Q1 : Que signifie qu'une course aux Oscars soit imprévisible ?
R : Cela signifie qu'il n'y a pas de favori clair. Plusieurs films et performances ont remporté des précurseurs majeurs, ce qui rend très difficile de deviner qui gagnera le soir des Oscars.

Q2 : Pourquoi cette année est-elle considérée comme si imprévisible après les SAG Awards ?
R : Les SAG Awards sont un indicateur fort pour les Oscars, surtout pour les interprétations. Cette année, les lauréats des SAG comme Lily Gladstone et Cillian Murphy sont dans des courses serrées, et la victoire surprise du meilleur ensemble pour Oppenheimer face à Barbie a confirmé qu'aucun film unique ne raflait toutes les catégories.

Q3 : Quelles sont les principales catégories les plus incertaines ?
R : Les plus grandes incertitudes sont la meilleure actrice, le meilleur acteur dans un second rôle et le meilleur scénario adapté. Même le meilleur film, bien qu'Oppenheimer soit favorisé, n'est pas considéré comme un choix sûr à 100 % comme certaines années précédentes.

Q4 : N'y a-t-il pas toujours eu une certaine incertitude ? Qu'est-ce qui rend cette année spéciale ?
R : Oui, mais les années récentes avaient souvent un film dominant.
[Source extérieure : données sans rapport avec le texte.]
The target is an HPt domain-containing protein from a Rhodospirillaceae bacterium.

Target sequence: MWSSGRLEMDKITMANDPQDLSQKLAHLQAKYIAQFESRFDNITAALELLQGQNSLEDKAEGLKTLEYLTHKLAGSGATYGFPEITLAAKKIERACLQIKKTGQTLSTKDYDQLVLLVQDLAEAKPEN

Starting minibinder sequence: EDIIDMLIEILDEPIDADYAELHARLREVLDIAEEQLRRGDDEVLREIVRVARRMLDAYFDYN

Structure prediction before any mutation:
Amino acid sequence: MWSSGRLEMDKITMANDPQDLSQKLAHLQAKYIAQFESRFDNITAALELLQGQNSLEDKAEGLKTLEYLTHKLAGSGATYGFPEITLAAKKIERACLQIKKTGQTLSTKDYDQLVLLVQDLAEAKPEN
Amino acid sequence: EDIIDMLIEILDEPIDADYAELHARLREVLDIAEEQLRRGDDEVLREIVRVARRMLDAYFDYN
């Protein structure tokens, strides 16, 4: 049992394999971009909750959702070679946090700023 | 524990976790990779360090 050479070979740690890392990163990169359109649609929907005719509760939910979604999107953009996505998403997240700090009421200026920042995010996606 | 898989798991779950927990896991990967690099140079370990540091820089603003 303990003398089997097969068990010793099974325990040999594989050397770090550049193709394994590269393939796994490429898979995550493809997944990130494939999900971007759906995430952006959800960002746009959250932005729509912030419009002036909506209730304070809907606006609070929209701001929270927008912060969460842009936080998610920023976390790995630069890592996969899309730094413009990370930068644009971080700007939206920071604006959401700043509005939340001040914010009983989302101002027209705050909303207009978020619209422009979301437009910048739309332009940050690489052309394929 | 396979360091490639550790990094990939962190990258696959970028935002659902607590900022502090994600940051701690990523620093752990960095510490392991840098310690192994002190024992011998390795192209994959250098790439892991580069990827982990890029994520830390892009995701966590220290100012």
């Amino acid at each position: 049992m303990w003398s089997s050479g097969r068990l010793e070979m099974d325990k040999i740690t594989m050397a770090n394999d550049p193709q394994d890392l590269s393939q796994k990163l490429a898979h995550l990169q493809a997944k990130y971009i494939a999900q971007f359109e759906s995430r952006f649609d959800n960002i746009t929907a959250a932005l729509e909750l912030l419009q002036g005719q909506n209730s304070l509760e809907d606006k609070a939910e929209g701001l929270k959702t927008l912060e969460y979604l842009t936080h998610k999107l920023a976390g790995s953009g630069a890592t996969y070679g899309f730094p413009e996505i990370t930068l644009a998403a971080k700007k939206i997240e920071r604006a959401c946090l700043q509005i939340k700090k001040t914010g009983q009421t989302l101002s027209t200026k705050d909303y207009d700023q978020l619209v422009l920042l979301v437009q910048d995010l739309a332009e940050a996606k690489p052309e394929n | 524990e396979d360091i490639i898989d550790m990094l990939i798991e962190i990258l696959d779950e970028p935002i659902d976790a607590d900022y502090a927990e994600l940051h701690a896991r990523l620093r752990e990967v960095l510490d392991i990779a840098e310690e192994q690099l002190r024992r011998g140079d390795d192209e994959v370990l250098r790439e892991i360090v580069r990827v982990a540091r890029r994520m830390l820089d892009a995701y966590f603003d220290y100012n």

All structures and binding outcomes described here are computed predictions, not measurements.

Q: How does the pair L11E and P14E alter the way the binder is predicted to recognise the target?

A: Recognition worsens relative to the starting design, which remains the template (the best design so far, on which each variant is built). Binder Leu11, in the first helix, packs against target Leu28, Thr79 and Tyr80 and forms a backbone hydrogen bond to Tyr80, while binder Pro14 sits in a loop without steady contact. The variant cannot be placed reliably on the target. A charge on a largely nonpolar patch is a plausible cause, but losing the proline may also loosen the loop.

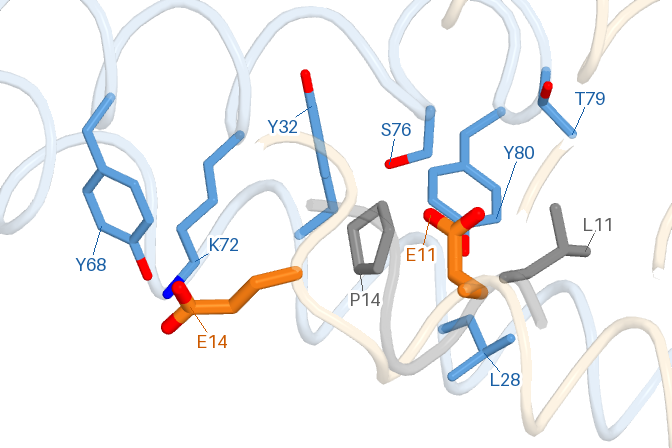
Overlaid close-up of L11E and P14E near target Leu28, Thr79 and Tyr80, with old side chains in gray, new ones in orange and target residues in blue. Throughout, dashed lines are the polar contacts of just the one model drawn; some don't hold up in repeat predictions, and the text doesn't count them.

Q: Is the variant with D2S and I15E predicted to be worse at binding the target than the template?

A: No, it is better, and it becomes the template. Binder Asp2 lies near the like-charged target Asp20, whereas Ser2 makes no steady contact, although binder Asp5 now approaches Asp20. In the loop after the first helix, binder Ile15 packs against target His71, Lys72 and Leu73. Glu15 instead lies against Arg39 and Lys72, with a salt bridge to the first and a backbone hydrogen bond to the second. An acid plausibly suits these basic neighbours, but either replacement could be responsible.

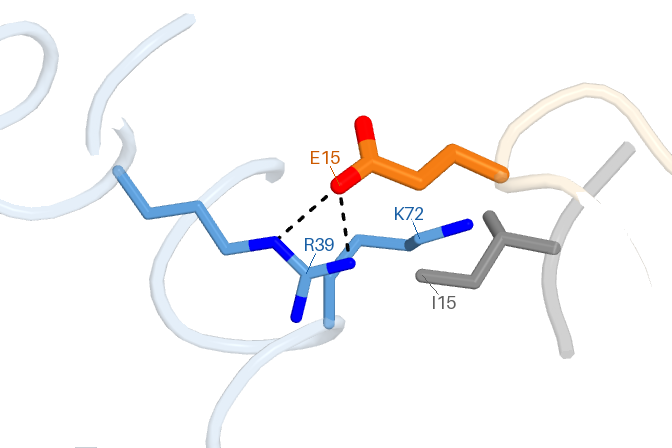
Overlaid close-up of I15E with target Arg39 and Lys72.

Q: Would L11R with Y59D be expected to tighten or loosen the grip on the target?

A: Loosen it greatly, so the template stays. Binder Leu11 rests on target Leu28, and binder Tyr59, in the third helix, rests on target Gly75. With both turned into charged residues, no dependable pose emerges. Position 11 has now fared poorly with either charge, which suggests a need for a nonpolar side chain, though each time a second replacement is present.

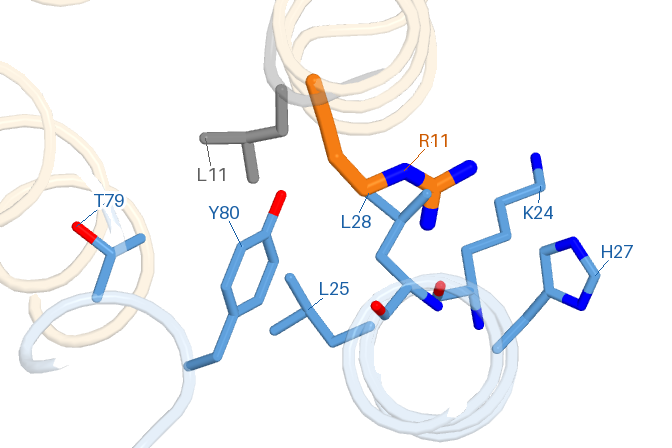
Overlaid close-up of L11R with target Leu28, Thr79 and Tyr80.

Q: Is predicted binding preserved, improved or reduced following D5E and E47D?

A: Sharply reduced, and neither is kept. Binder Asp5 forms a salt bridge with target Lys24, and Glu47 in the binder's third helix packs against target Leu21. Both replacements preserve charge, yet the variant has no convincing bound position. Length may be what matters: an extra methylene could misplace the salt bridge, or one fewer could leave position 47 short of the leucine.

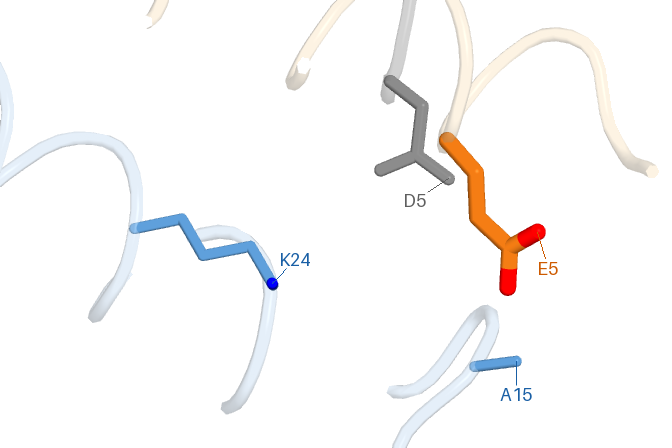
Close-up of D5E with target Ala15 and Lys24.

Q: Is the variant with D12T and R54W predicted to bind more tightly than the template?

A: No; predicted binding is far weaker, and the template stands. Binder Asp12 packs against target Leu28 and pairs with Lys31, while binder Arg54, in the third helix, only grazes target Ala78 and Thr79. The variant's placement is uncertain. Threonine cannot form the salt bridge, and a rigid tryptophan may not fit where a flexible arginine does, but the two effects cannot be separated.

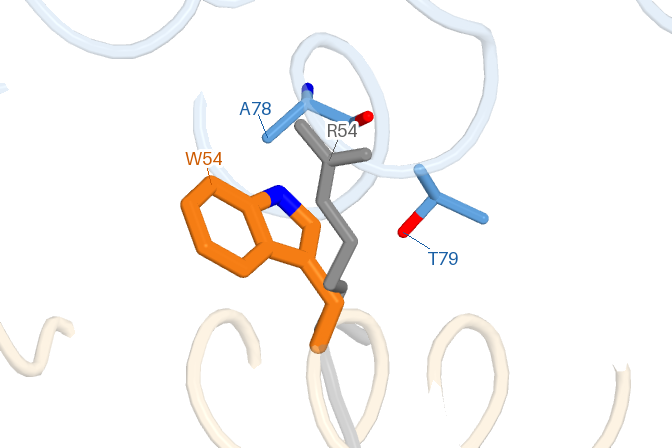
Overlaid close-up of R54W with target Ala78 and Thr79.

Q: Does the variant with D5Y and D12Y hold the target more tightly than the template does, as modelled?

Cette année, les principales récompenses ont été partagées entre plusieurs films, créant une compétition rarement aussi ouverte dans toutes les catégories.

Q5 : Qu'est-ce qu'un précurseur et pourquoi sont-ils importants ?
R : Les précurseurs sont des cérémonies qui ont lieu avant les Oscars. Ils révèlent les tendances des pairs de l'industrie et peuvent créer un élan ou modifier les prédictions.

Q6 : Pourrait-il y avoir une grande surprise le soir des Oscars à cause de cela ?
R : Absolument. Lorsque les précurseurs sont divisés et qu'aucun favori net ne se dégage, les Oscars peuvent réserver des surprises majeures, avec des vainqueurs qui n'étaient pas nécessairement anticipés.